Our analysis has defined the presence of multiple BCoV species present in the same animal. We detected evidence for intra-host quasispecies (significant sequence variation between enteric and respiratory strains) and also intra-isolate quasispecies (sequence ambiguities within the same strains). The comprehensive dissection of BCoV quasispecies will aid in an understanding of BCoV population dynamics and pathogenesis. The presence of intra-host and intra-isolate BCoV quasispecies suggests that BCoV evolves through selection pressures working on a quasispecies basis. Recent evidence has suggested that many RNA viruses exist as quasispecies in vivo and in vitro (Domingo et al., 1998). Viral quasispecies are characterized by continuous genetic variation within virus populations which is a result of the high error rates of most RNA virus-encoded RNA-dependent RNA polymerases. Quasispecies evolution can occur in individual hosts, geographically related areas, or different temporal phases during the course of infection. Examples of RNA viruses with distinctive quasispecies include bovine viral diarrhea virus, West Nile virus, and hepatitis A virus (Costa-Mattioli et al., 2006, Jerzak et al., 2005, Jones et al., 2002). Rapid evolutionary change allows viruses to adapt to changing micro or macro environments, increase viral fitness, and maintain balance with host immune systems in order to achieve long-term survival in nature. It is believed that pathogenesis is determined by viral quasispecies rather than by the action of a single genotype (Vignuzzi et al., 2006). Increasing evidence indicates that quasispecies development may lead to the selection of virulent viruses and to the emergence of new viral species (Domingo, 1997, Domingo et al., 2006, Holland et al., 1982). Research suggests that SARS-CoV, a newly emerging human CoV, exists as quasispecies in individual patients (Xu et al., 2004) and a genetically diverse population of SARS-like coronaviruses are present in geographically closely related Chinese horseshoe bats (Ren et al., 2006).

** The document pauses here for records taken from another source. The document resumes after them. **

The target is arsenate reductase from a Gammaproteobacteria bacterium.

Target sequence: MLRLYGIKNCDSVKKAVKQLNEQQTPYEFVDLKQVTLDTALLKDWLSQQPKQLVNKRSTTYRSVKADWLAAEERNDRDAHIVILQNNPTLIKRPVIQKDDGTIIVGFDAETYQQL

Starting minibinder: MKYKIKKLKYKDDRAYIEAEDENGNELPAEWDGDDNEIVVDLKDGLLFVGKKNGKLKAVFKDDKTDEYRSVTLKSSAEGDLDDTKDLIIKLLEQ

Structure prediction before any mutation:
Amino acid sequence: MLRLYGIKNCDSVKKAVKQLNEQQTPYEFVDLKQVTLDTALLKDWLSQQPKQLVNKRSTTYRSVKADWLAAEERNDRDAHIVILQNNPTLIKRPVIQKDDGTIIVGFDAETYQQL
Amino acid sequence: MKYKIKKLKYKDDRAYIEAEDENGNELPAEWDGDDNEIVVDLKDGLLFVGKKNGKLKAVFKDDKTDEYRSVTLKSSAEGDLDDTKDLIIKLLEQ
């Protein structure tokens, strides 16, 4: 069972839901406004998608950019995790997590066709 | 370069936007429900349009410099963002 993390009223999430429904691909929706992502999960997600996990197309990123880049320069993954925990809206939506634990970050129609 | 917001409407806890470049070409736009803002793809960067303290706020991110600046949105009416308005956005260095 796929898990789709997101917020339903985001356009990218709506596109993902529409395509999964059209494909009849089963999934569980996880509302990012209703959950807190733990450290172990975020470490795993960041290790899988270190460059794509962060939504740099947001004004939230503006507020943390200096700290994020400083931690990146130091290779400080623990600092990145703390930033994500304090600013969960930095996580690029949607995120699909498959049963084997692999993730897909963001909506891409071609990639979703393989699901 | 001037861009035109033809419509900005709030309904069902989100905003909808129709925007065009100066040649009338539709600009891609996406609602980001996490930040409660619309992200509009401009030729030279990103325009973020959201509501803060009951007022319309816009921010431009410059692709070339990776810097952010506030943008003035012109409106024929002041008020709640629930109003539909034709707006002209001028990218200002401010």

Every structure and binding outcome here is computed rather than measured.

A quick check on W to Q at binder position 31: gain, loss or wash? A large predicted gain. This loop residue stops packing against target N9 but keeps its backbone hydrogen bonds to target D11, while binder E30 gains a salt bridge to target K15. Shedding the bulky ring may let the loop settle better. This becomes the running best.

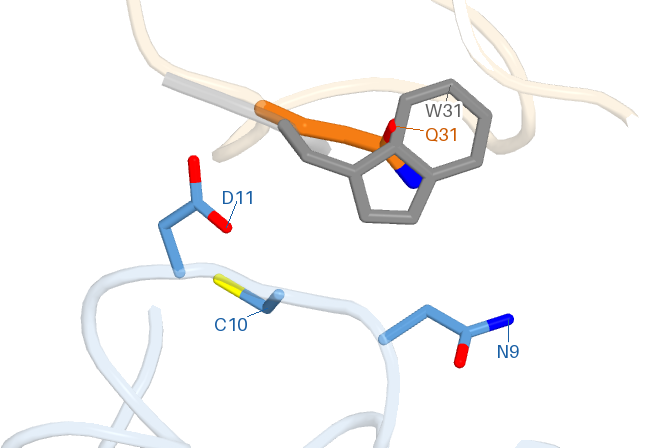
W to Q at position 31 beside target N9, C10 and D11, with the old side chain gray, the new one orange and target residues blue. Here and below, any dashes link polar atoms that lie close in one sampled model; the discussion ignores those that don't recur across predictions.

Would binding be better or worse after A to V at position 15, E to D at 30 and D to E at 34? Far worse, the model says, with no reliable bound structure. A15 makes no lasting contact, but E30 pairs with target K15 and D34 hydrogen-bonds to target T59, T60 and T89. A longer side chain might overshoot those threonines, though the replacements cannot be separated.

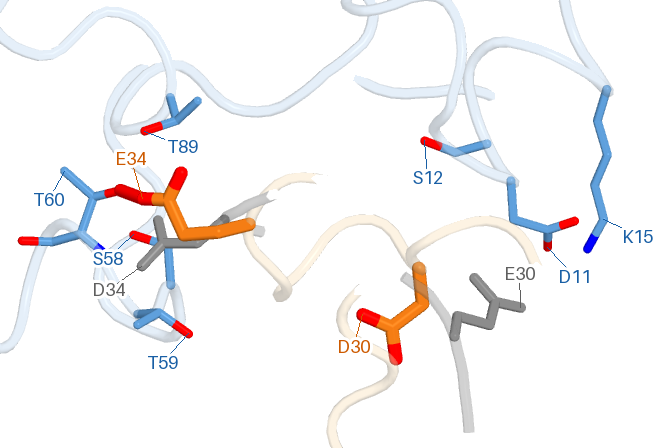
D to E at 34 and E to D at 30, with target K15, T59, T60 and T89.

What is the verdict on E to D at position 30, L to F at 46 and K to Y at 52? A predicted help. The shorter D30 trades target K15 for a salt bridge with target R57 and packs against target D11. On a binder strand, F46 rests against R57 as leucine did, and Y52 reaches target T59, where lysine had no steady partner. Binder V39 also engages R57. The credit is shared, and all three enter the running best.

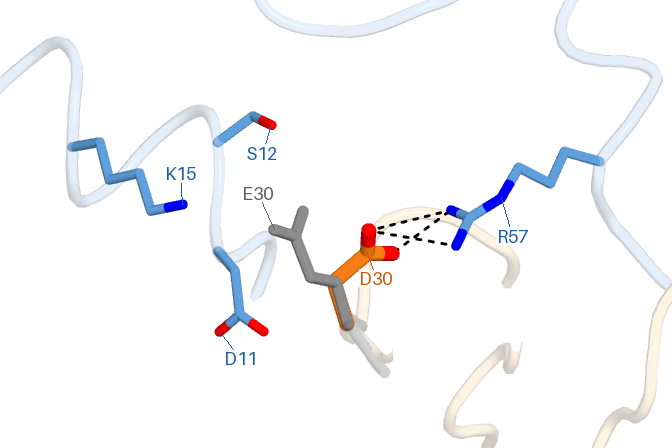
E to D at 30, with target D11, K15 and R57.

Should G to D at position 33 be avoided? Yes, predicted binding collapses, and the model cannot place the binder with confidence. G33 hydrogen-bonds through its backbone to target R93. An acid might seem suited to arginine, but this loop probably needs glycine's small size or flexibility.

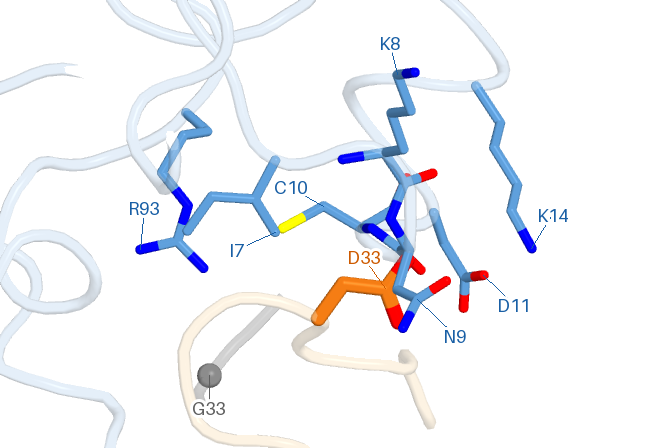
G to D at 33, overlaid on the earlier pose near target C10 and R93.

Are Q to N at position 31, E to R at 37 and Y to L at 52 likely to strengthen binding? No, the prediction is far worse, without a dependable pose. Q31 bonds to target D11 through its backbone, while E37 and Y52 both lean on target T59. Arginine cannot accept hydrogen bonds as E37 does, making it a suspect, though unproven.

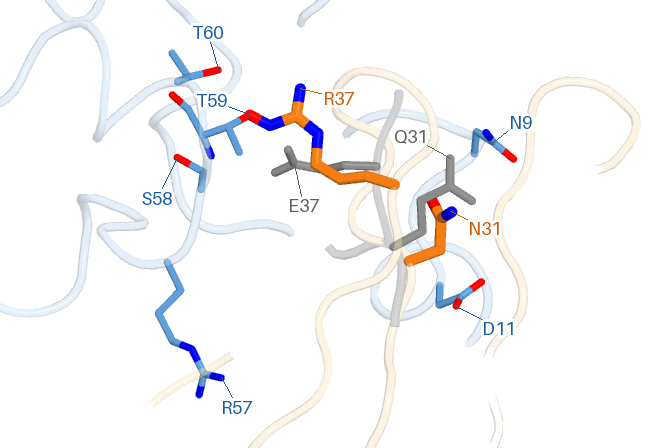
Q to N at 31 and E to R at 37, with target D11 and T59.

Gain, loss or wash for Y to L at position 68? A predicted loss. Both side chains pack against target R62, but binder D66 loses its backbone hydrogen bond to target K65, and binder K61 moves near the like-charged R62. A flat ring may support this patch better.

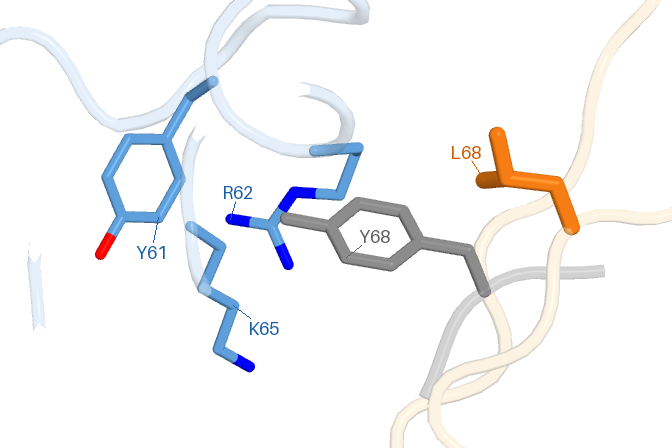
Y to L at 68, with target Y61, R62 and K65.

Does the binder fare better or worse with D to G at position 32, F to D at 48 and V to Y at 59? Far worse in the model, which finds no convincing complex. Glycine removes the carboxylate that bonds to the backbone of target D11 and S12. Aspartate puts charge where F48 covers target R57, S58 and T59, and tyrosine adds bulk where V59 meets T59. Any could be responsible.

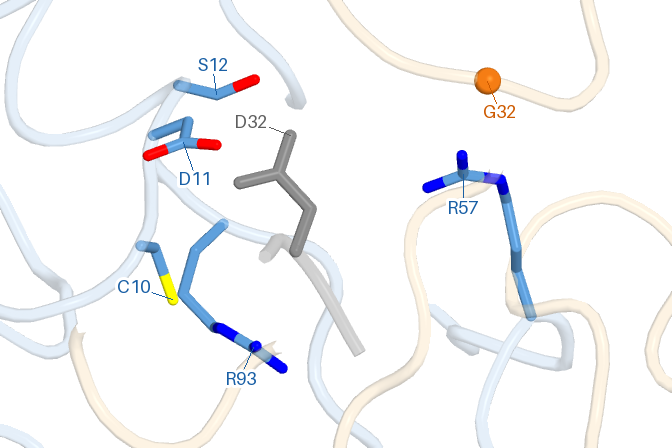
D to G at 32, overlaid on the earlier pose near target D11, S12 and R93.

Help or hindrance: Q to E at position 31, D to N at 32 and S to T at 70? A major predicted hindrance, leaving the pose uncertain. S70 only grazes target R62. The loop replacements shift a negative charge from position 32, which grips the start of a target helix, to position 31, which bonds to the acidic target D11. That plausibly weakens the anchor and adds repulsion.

Understanding BCoV evolution is important because not only is this virus of economical importance to the cattle industry, but also this virus shows antigenic and biological similarities to other group 2a human CoVs including HCoV-OC43 and shares biological, pathogenic properties, and pneumoenteric tropisms with group 2b SARS-CoVs. Based on sequence analysis, researchers have shown the potential zoonotic transmission of a BCoV to human beings (Vijgen et al., 2005) and previously confirmed the isolation of a bovine-like CoV from a child with diarrhea (Zhang et al., 1994b). Moreover the bovine-like, human CoV isolate infected and caused disease in gnotobiotic calves (Han et al., 2006). Information on BCoVs genomics will aid in our understanding of the evolution of both BCoVs and human CoVs including HCoV-OC43 and the recently emerged SARS-CoV.